International / Emerging Markets
UK stocks, at least those priced in dollars, appear to be on an upward trend. As I showed last week, prices had just moved out of an asymmetrical triangle. Since last week data coming out of the UK hasn’t been that strong and prices have been flat. The 50 and 100-day moving averages are playing catchup in this upward move, suggested a potential buy once this upward trend is confirmed.
I’ve had a renewed interest in the energy sector since it’s been in a downtrend since January. Based strictly on price charts, there are bottoming patterns forming in the oil explorers and producers. If what I’m seeing is correct, the inverse head and shoulders pattern doesn’t complete until mid-October, which could lend itself to an opportunity to be long the oil producers.
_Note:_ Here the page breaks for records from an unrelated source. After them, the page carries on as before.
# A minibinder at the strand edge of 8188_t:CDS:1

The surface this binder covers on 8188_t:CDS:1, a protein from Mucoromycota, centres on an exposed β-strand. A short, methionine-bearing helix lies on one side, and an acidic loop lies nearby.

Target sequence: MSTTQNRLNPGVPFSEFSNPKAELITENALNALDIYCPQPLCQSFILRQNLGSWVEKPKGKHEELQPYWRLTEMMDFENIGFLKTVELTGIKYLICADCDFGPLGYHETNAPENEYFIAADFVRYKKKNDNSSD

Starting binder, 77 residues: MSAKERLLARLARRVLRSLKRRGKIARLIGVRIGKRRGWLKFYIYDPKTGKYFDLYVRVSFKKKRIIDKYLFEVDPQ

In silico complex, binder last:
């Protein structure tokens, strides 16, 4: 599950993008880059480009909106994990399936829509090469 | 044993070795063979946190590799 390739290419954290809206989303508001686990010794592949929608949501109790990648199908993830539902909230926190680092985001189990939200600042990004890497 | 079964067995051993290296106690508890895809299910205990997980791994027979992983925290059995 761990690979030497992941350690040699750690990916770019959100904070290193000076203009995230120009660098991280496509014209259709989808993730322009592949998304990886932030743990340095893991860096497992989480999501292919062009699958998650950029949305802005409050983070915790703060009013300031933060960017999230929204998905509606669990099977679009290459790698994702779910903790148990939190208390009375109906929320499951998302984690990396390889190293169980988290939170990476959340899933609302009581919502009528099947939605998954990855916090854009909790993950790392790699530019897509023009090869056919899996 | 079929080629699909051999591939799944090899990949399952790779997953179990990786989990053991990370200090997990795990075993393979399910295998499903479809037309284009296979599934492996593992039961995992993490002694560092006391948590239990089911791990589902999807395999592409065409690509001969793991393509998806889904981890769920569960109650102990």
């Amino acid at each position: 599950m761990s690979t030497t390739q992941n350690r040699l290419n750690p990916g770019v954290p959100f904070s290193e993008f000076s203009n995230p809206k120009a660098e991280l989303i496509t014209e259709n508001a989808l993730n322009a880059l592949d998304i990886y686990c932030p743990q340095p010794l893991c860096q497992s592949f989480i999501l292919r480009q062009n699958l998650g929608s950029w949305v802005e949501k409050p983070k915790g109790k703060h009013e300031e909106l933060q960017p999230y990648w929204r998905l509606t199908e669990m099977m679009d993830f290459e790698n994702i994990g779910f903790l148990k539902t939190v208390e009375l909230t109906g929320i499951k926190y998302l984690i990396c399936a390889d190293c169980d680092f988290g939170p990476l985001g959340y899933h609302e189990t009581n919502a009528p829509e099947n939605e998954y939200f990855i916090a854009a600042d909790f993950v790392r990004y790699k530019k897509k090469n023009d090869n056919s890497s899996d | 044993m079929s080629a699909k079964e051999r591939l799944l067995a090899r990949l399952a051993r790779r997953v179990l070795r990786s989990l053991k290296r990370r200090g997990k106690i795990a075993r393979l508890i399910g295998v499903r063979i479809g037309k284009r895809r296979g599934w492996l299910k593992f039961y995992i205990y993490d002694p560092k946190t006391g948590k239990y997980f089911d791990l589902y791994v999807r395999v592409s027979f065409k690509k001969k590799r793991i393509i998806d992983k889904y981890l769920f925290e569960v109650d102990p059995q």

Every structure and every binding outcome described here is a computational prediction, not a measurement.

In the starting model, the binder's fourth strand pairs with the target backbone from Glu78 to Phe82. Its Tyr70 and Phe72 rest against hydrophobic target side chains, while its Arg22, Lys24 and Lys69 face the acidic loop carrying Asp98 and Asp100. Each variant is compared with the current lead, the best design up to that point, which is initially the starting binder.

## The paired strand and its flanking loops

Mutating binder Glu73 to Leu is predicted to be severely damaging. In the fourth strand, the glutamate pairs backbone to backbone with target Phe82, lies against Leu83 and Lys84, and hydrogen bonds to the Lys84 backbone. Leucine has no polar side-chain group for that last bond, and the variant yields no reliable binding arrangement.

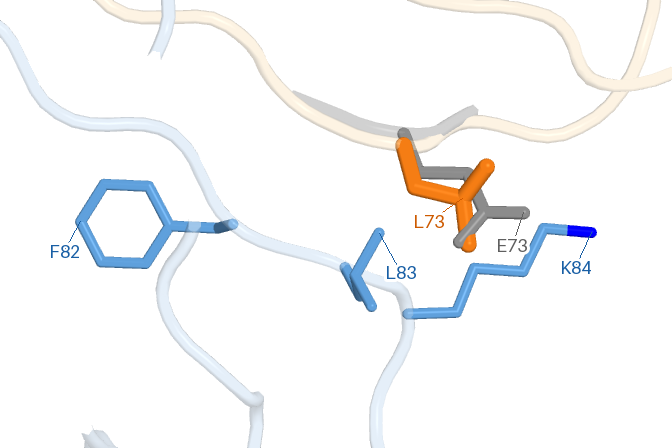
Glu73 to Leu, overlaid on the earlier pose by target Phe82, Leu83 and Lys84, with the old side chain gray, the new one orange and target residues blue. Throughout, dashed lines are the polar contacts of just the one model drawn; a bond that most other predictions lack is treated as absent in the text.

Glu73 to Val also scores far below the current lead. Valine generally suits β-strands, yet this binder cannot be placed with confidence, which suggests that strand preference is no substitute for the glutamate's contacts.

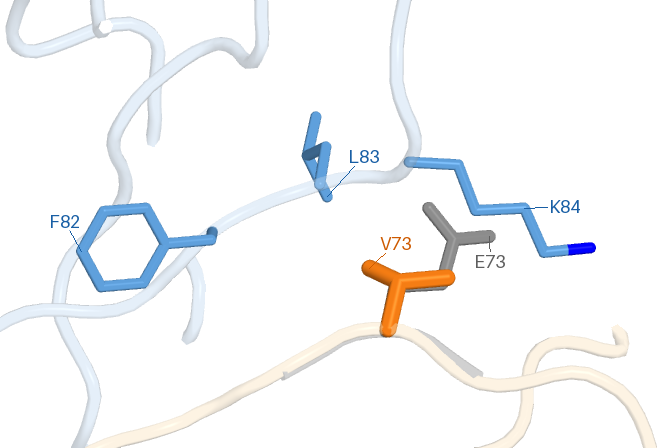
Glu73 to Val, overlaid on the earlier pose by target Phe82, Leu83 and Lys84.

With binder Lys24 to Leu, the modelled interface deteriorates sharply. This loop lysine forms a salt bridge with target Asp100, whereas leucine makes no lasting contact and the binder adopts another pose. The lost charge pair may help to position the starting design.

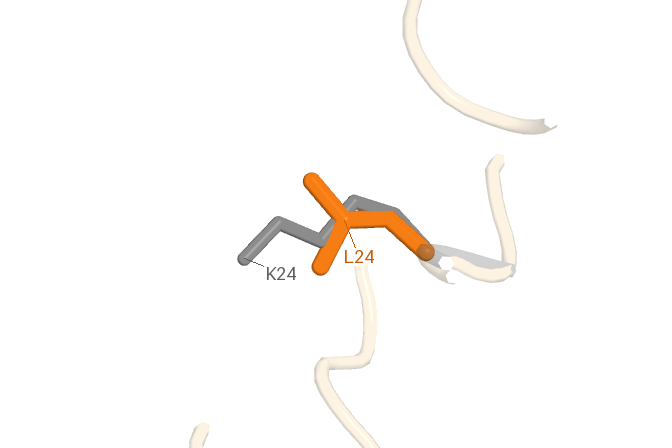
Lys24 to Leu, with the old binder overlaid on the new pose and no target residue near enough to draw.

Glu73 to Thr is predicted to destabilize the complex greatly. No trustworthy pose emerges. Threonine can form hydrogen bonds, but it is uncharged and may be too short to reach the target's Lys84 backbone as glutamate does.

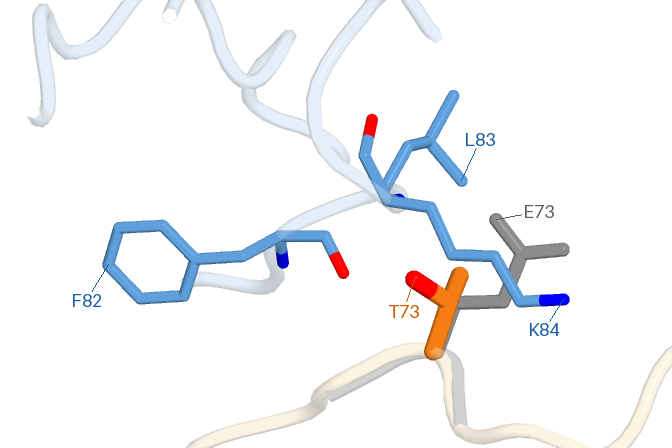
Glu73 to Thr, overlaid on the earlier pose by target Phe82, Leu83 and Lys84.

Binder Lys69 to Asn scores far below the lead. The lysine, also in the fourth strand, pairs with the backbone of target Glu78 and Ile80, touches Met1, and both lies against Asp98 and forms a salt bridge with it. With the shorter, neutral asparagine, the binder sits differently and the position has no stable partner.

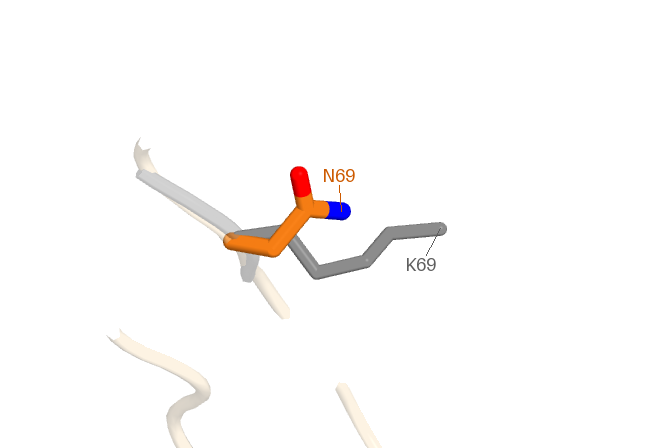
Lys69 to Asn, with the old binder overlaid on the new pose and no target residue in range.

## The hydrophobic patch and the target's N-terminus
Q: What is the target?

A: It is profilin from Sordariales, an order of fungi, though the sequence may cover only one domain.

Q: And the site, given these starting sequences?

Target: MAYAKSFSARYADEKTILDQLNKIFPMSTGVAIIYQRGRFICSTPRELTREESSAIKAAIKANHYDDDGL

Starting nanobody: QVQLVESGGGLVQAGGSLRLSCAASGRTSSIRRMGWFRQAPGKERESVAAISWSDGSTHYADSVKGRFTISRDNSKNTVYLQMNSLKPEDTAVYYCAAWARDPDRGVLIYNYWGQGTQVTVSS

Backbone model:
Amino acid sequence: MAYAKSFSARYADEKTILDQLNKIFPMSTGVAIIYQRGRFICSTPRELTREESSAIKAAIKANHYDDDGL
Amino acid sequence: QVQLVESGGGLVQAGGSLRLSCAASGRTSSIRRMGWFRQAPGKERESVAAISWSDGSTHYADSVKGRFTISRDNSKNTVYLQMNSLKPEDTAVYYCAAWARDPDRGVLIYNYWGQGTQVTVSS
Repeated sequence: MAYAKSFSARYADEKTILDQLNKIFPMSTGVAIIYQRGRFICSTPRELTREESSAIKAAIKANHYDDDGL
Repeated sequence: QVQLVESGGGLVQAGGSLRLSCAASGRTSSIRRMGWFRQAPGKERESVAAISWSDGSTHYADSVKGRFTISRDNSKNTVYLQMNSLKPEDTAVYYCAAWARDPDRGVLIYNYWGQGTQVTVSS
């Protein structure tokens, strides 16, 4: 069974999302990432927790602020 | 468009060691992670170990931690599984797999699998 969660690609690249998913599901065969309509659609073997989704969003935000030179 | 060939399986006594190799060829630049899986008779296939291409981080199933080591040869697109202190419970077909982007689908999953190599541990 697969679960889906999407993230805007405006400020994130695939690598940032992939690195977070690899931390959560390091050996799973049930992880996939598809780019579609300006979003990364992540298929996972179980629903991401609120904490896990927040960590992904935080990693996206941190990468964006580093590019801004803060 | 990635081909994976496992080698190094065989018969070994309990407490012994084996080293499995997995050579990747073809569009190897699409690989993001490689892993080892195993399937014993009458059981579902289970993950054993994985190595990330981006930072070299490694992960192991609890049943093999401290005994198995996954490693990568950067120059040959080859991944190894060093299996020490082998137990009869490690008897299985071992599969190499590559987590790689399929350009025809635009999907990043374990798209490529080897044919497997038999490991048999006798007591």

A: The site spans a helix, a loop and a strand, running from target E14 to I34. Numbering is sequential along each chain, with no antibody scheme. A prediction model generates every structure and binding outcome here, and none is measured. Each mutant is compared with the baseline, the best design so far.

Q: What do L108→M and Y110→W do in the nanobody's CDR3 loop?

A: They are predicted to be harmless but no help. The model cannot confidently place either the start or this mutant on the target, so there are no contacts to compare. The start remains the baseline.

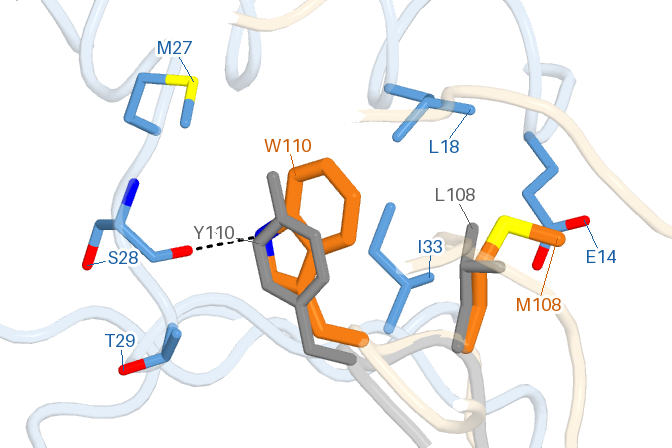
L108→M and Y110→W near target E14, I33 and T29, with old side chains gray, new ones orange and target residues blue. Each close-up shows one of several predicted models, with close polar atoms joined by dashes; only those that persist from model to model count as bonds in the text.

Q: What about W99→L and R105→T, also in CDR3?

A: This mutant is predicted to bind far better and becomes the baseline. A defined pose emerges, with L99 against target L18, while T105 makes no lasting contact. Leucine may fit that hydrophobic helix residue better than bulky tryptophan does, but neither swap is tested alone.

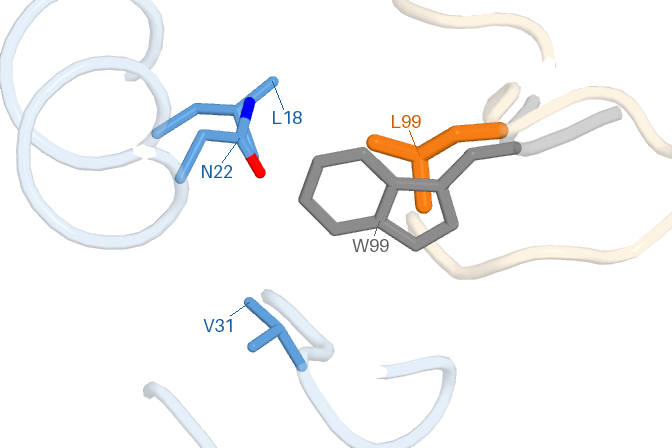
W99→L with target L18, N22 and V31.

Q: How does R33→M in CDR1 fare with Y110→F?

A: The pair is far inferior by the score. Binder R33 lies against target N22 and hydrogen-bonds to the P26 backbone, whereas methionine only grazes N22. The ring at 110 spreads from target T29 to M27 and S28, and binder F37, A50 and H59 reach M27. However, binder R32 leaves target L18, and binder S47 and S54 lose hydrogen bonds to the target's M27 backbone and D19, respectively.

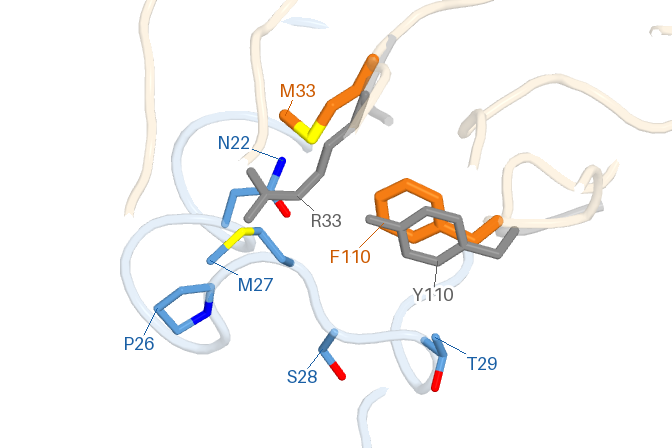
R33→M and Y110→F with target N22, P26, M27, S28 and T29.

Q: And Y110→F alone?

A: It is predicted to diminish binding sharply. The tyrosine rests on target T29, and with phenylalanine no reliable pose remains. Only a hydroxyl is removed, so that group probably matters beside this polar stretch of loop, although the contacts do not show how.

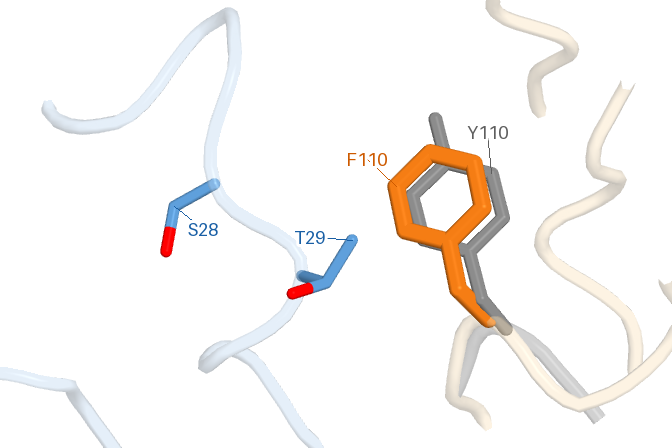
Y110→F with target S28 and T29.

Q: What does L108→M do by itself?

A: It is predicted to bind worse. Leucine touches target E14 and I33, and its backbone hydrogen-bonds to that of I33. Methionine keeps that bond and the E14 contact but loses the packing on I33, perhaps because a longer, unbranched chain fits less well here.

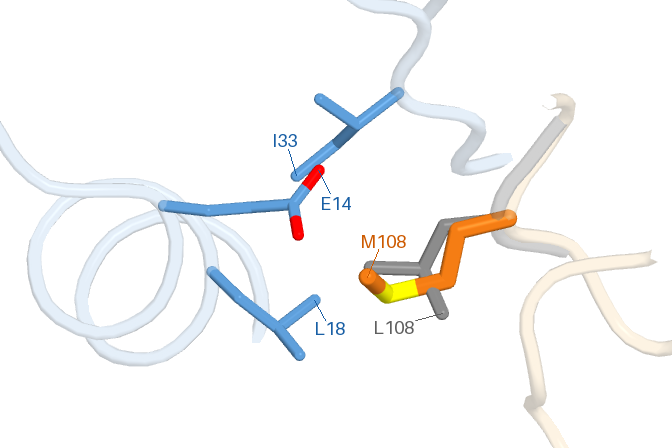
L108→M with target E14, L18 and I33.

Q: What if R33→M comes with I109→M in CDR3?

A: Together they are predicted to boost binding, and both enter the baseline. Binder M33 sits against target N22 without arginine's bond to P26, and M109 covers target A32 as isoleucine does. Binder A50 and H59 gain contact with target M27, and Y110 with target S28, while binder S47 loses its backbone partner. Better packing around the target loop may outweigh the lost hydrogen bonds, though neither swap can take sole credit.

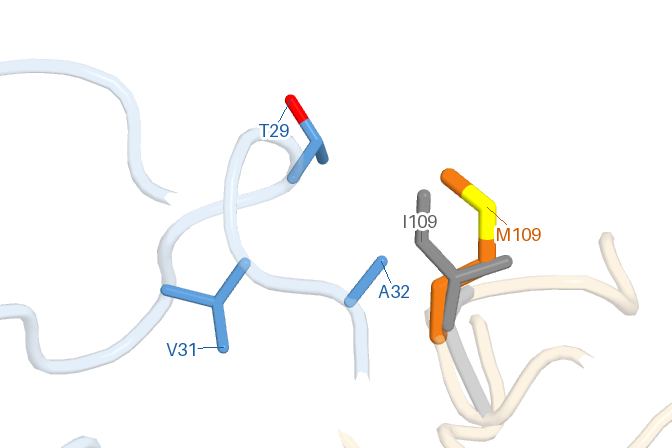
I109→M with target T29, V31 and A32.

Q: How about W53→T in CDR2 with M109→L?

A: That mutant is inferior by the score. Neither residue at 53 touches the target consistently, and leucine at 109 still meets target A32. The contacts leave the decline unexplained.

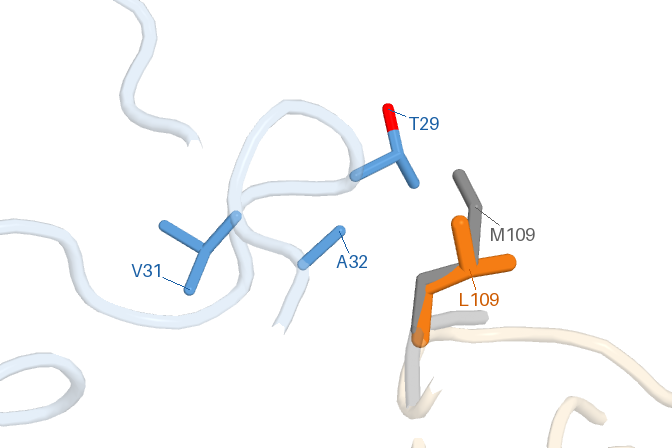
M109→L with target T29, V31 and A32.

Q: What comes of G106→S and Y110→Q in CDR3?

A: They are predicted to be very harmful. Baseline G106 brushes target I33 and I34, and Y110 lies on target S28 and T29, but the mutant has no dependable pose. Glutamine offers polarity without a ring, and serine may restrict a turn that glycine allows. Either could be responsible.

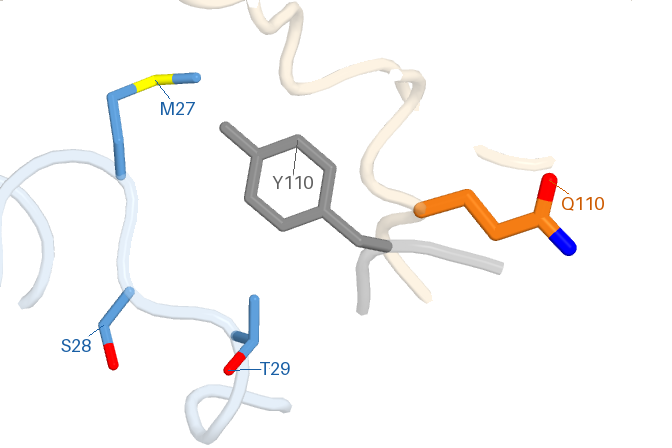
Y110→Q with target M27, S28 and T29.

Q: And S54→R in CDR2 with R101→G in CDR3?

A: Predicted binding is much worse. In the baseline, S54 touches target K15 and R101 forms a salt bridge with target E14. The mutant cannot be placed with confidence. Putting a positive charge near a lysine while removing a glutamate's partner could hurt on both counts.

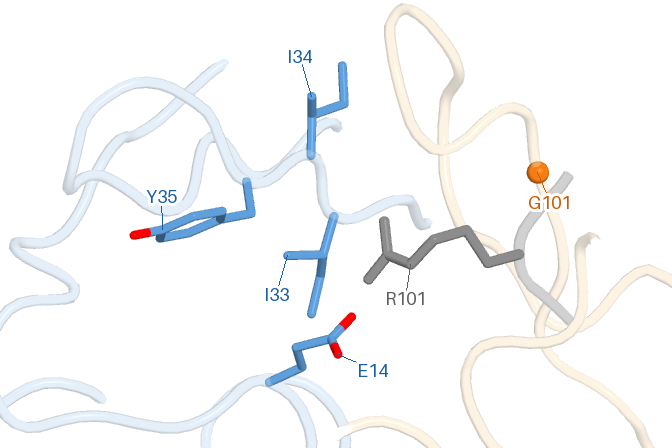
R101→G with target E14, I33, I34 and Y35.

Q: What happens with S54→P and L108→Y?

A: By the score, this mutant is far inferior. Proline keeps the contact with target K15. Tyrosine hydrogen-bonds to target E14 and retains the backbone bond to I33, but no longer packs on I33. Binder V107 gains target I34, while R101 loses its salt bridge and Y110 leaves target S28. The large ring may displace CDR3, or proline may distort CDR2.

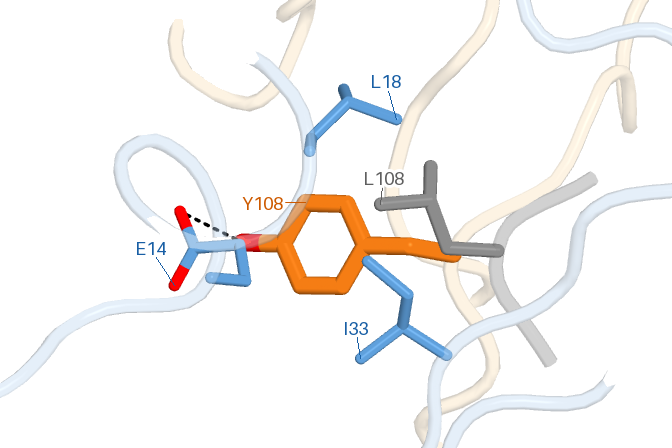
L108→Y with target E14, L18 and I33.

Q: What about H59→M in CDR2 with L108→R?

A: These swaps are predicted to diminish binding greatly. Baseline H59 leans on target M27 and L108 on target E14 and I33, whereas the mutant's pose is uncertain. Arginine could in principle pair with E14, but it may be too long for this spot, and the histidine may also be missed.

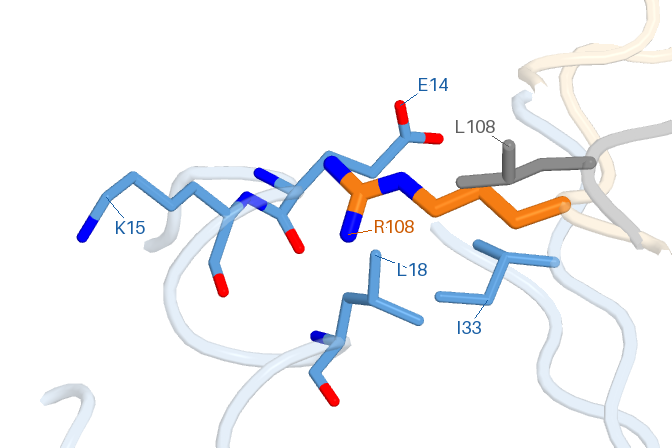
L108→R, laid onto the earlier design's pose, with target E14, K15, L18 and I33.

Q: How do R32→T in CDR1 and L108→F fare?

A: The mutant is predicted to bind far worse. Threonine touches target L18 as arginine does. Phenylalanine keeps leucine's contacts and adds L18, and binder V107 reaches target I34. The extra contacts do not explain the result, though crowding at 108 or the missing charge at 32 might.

The dollar has moved below a major topping pattern that started back in January 2015. After the post-election peak of the dollar, it has fallen for nearly nine months straight. The post-election bounce appears to have given those who wanted to sell dollars a fantastic opportunity to do that.
Sentiment on the dollar remains low at 24%, suggested a near-term bounce should be in the cards. Looking at the trade-weighted dollar, a bounce to confirm the 50 or 100-day moving averages is expected, but I don’t see that as a trend change.
With the U.S. economy continuing to weaken and the petrodollar system under attack, I believe the dollar is headed lower. My view is also consistent with MSA’s momentum work, who has also called for a weaker dollar.
Both gold and gold miners broke out to the upside last week, but as I mentioned, the breakout wasn’t on high volume and that was followed by a peak in sentiment and a DeMark exhaustion signal.
Prices have backed off their peak, validating that this wasn’t the big breakout move, but it’s suggesting that move isn’t far off. Peter Brandt, a classical chartist, recently posted his gold chart suggesting that traders wait to buy the next dip around $1,250/oz. Looking at the moving averages, the 50-day moving average is right around that mark.
Looking at the gold and silver miners, they are both retracting back to their moving averages. After a major move down, the miners have been trading on both sides of their 50-day moving average since the first of the year. When analyzing past breakouts, a confirmation of the 50-day moving average isn’t necessary when the breakout is on strong volume over the days that follow the breakout. When the breakout is weak, from a volume perspective, confirmation of the moving averages validates the trend.
Even looking at the weekly charts there is confirmation among the moving averages, because gold bounced off its 100-week moving average a couple weeks ago. What I find interesting is that the 50-day and 50-week moving averages are right near the same price point. This is our final buy signal that means gold, along with the gold and silver miners, are about to embark on the first major leg up. If this is a resumption of the gold bull market, be excited, because long-term breakouts usually have three major uptrends. We’re currently positioned right near the bottom of the first uptrend.
Agricultural commodities have been moving up off the bottom that was formed a couple weeks ago. Volume has been higher than normal, showing that buyers are getting involved. In Peter Brandt’s most recent report had a section titled, “Grain markets – a bottom of generational magnitude could be forming.” He goes on to say that grains or soft commodities tend to have very long bottoming patterns that can run several decades before making a rapid move up. He believes we are seeing bottoming patterns in several soft commodities, which is an early bullish sign for agricultural commodities.